When I graduated from Fairleigh Dickinson University in 2007, I was one of only a few Jews in that year’s matriculating class. The student speaker that day was not Jewish, but what she said was a credit to Jews everywhere. Growing up, she stated, she’d never met a Jewish person, yet she’d been raised to hate the people of that faith. When she finally left home to attend college, she met us few Jews on campus and discovered that we were nice people, and not at all like the perpetrated stereotype she had learned to detest as a child.

We’d do right to ask ourselves, why do certain individuals persist in hating and vilifying people that they don’t even know, who pose no real threat to them? In answer, the well-known scholar Umberto Eco suggests that human beings need enemies. Through their jealousy and paranoia, they elevate their own ego, and solidify their identities. Whether it be towards Jews or any other minority group, their hatred gives them the illusion of strength as they tear others down. What they don’t realize is that by poisoning their lives with animosity they’re actually undermining their own humanity. These individuals lose sight of common decency and instead engage in bigotry, even if the minority they evangelize against have never offended them personally.

If only these misinformed zealots could replace their hatred with empathy, by imagining what it may be like to live as the victims they speak out against. Eradicating this blind hatred and replacing vitriol with love is an essential movement that we all should be a part of. For if we don’t advocate for optimism, altruism and respect towards humankind, the hatred they the Jews are withstanding currently could spread to other minority groups and overtake the entire world. We must combat the ugliness we see pervading both in the United States and countries abroad and encourage our fellow citizens to unite in positive acts of acceptance and lovingkindness. Let’s not allow the hate speech and acts that are currently trending to spread like a disease. Instead let’s be the proponents of love and tolerance and by extension the cure that heals our ailing world.

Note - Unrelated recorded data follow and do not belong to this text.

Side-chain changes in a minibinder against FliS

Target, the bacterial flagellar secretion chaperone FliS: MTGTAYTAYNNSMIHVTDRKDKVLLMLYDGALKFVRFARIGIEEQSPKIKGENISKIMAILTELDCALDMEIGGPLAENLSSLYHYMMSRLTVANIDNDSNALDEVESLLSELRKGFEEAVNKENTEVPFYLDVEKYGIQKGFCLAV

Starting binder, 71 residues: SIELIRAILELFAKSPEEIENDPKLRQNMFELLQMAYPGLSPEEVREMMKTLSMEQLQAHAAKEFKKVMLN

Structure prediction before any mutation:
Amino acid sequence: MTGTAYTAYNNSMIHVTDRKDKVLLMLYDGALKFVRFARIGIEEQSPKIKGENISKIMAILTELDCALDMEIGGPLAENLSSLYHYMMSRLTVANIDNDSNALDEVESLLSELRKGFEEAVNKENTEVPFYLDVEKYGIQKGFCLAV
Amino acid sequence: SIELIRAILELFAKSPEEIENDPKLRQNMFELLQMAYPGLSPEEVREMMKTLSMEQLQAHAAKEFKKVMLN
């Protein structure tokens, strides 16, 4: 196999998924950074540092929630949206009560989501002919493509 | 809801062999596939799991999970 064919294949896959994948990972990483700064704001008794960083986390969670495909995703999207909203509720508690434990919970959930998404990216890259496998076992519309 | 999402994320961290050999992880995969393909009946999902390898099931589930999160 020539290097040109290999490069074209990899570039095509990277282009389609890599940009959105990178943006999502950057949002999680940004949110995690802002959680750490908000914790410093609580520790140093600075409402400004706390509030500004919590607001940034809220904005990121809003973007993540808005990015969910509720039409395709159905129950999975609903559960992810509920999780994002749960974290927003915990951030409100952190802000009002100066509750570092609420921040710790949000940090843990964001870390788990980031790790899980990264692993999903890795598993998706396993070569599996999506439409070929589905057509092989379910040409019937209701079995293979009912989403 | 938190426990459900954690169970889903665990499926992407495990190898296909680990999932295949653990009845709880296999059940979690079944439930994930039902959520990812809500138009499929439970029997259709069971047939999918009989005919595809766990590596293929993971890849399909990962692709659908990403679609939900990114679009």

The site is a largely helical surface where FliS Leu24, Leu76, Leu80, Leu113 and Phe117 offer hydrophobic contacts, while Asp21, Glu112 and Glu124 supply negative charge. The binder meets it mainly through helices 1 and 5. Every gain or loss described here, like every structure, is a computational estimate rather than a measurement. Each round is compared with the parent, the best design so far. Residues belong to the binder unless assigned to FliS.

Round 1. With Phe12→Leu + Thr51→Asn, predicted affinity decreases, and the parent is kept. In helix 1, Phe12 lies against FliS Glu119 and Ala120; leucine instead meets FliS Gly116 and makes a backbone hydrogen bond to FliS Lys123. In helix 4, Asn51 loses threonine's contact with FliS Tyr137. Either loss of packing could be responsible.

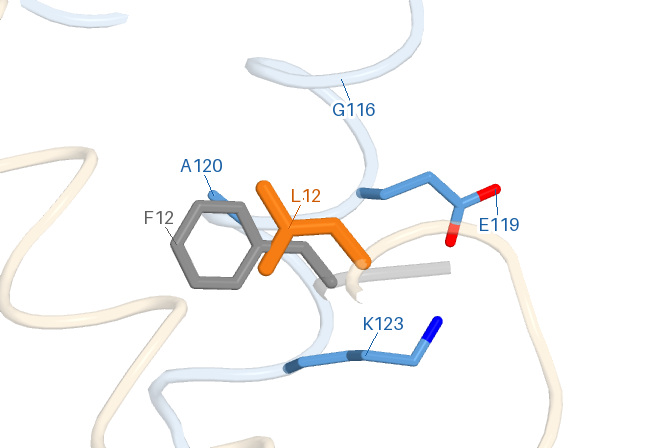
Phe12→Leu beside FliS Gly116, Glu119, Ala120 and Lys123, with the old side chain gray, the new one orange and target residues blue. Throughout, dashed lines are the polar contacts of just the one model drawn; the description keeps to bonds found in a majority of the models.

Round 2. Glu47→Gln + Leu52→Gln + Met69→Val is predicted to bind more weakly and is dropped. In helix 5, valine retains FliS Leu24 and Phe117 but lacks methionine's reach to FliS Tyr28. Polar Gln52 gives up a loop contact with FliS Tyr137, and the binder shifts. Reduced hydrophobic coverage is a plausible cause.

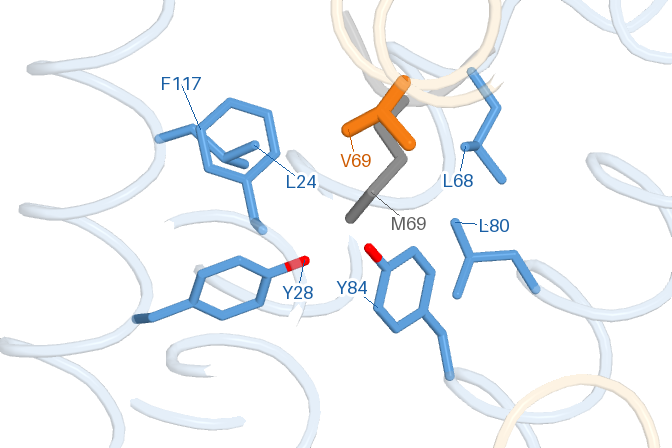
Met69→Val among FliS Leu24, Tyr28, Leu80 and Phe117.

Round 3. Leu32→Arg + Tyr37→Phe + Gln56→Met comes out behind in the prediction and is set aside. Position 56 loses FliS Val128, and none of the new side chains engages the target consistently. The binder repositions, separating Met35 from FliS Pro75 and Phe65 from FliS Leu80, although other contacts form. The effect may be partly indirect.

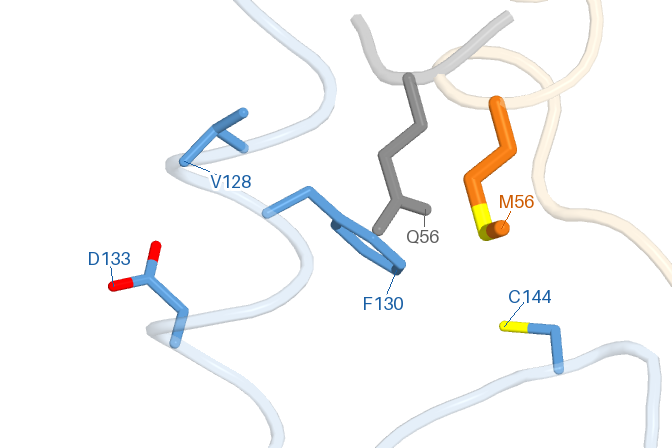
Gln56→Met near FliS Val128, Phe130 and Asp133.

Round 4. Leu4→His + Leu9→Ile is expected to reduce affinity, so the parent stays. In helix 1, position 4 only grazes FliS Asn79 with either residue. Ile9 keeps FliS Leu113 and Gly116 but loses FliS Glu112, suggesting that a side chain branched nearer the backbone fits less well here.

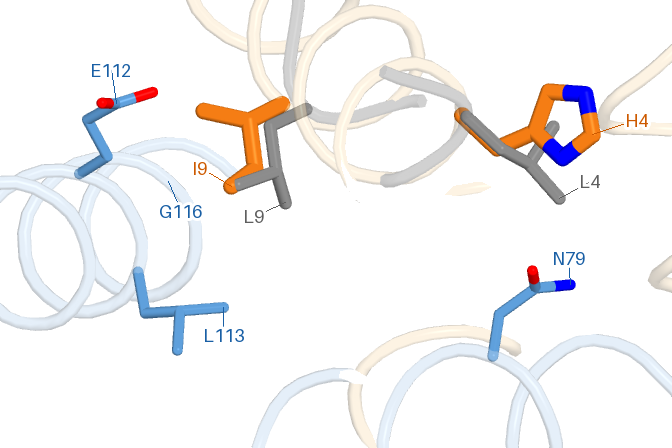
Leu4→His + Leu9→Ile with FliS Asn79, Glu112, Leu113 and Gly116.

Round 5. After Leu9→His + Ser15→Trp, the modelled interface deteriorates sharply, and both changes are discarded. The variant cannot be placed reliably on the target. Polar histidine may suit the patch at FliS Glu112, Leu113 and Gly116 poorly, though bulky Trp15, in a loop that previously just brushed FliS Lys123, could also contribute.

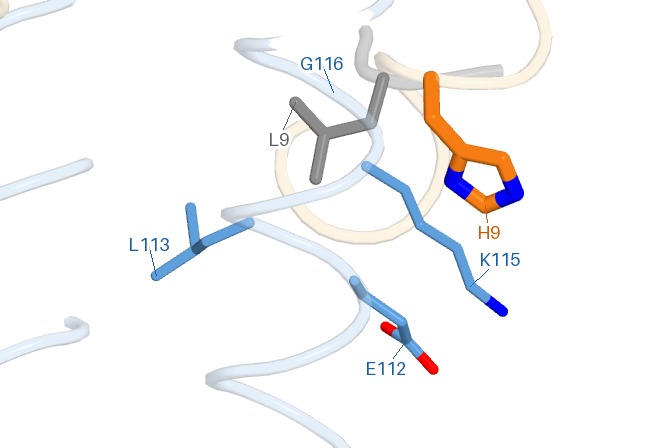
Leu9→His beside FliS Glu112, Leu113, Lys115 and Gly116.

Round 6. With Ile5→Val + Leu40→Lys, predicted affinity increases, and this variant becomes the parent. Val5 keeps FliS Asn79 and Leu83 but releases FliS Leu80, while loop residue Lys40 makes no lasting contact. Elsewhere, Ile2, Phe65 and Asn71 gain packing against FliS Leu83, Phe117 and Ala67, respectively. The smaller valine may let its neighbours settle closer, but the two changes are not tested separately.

Each of us has a piece of godliness in us and the potential to act with purity and kindness. Leaning into those qualities would be transformative, not just to the individual accentuating these components in himself, but for the people he deigns to help. Every day, we hear of abhorrent acts being committed, but we also hear tales of heroism and allegiance. Let’s tip the scales in that direction with actions and words so powerful that discrimination is eradicated once and for all. Let’s not only change the conversation but the whole current of global feeling, so that the whole world may unite as one entity under the umbrella of tolerance and liberty. Who is ready to join me?